4. Layoffs and the temporary 65% COBRA benefits continuation subsidy program increased COBRA enrollment.

For a departing worker, the cost of COBRA coverage is usually 102% of the full cost of coverage. This year, the federal government is paying 65% of the cost for eligible involuntarily terminated workers, and the workers are paying just 35% of the premiums. Ceridian Corp., Minneapolis, a benefits administration firm, says the subsidy increased the COBRA take-up rate to 18%, from 12%, at its client employers.

The increase in COBRA enrollment contributed to higher third-quarter claims costs, insurers say.

But the subsidy program may have held down the average amount of claims per COBRA enrollee, because the pool of workers willing to pay 35% of the full cost of coverage is healthier than the pool of workers willing to pay 102% of the cost of coverage, Mangan says.
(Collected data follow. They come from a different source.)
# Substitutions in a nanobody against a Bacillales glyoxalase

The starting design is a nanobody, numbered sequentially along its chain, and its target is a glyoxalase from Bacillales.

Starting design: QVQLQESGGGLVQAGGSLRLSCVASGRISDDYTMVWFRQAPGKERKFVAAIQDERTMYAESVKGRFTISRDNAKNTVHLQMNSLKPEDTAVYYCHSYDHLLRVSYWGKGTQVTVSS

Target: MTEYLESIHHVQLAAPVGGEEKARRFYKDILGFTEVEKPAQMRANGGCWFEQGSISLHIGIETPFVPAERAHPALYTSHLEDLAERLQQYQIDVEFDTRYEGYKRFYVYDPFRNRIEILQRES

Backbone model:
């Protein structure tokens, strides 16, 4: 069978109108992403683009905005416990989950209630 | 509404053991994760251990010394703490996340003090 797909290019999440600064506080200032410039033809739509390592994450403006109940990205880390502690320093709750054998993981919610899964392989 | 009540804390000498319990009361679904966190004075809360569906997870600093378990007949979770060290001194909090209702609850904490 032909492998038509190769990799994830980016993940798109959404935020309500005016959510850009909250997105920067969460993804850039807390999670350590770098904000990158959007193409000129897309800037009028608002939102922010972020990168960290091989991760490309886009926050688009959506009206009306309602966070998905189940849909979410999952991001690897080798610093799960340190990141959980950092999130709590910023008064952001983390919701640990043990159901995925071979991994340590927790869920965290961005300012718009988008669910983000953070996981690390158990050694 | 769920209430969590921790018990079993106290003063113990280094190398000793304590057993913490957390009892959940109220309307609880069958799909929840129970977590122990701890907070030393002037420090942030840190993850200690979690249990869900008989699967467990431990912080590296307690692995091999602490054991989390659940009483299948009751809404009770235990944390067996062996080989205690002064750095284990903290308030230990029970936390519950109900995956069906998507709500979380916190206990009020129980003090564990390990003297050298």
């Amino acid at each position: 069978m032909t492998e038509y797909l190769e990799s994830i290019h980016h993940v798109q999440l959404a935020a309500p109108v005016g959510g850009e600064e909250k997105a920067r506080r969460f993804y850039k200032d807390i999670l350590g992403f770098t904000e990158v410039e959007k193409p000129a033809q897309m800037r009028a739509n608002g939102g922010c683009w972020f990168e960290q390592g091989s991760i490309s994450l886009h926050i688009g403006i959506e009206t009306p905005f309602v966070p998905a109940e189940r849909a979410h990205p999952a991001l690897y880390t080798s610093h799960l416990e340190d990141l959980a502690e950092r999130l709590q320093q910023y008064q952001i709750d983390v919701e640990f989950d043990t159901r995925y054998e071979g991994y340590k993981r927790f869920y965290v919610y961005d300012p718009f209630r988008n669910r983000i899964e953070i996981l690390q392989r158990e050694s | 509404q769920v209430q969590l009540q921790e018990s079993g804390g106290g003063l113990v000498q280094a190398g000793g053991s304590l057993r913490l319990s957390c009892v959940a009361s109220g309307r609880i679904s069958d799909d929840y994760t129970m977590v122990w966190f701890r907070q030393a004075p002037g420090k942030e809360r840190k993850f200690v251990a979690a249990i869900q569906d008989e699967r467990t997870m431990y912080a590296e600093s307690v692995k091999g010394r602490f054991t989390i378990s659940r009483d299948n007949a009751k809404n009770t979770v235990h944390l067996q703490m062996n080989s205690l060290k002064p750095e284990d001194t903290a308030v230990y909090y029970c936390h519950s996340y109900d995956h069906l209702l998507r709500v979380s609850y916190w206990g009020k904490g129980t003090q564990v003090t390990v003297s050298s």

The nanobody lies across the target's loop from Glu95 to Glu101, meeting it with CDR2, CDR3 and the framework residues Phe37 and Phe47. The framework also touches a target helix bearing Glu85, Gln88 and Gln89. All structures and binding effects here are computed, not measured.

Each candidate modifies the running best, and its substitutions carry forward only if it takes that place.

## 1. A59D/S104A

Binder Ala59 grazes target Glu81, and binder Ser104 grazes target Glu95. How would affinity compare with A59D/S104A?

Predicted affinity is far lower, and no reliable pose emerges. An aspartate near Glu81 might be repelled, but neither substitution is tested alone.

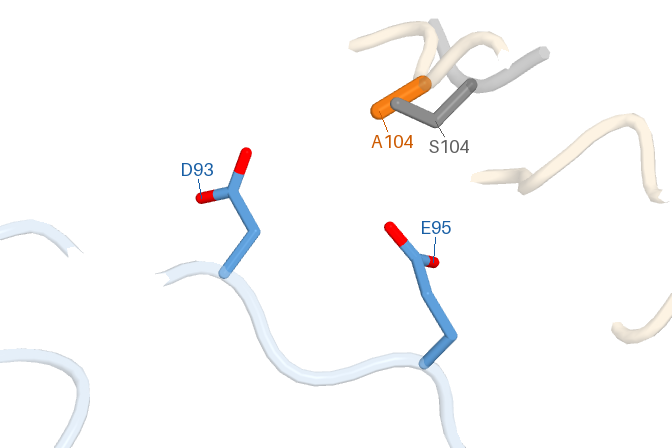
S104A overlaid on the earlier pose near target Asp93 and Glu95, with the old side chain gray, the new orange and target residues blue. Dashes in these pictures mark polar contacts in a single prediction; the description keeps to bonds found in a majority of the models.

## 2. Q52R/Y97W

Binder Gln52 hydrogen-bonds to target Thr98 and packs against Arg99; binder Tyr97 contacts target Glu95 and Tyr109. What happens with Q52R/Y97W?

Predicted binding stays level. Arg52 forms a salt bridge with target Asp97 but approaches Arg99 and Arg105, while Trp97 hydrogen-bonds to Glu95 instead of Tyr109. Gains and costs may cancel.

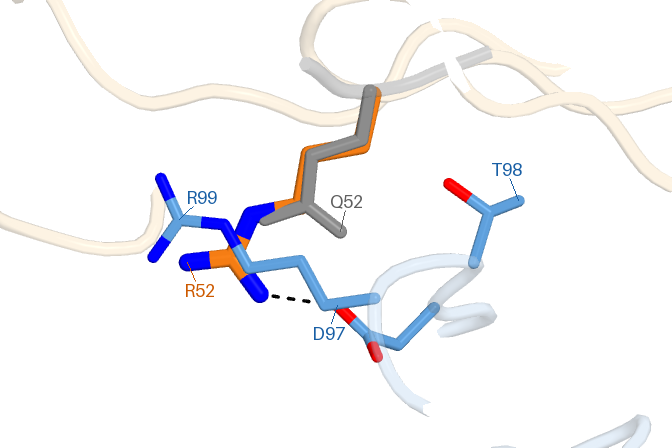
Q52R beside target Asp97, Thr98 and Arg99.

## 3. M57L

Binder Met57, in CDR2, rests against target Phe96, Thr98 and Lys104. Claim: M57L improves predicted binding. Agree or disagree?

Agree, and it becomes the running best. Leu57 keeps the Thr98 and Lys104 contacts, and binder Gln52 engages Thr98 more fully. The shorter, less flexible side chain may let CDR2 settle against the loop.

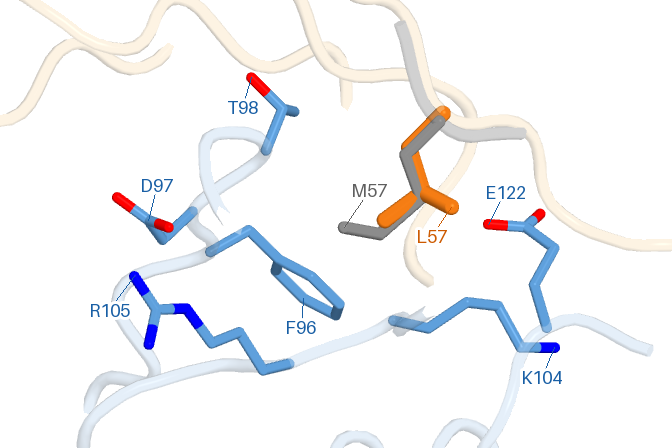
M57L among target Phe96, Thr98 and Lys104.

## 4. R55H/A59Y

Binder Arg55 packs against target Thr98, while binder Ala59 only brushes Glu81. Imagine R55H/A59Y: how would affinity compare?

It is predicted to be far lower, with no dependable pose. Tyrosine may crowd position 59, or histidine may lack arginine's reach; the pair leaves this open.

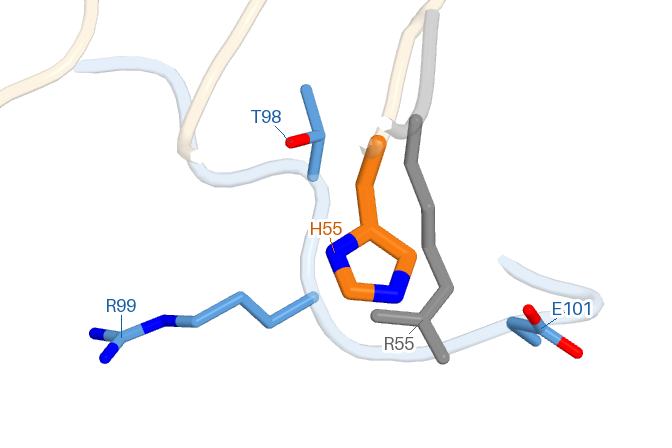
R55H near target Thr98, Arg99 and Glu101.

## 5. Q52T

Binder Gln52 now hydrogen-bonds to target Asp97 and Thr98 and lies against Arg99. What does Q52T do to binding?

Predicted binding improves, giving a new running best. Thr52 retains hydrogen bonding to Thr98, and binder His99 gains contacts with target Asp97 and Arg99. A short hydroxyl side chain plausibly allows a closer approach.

5. Individual health account plans continued to gain market share. About 4% of individuals in U.S. employer-sponsored group health plans are now in plans that offer health savings accounts or health reimbursement arrangements, up from 1% in 2005, according to the Employee Benefit Research Institute, Washington.

6. Researchers found that information technology might not be a magic wand for fixing the U.S. health care and health finance systems.

A team of researchers led by Ashish Jha says existing hospital electronic health record programs have done little to reduce the cost of care or improve quality. But the Jha team says health IT might pay off if it were being used better.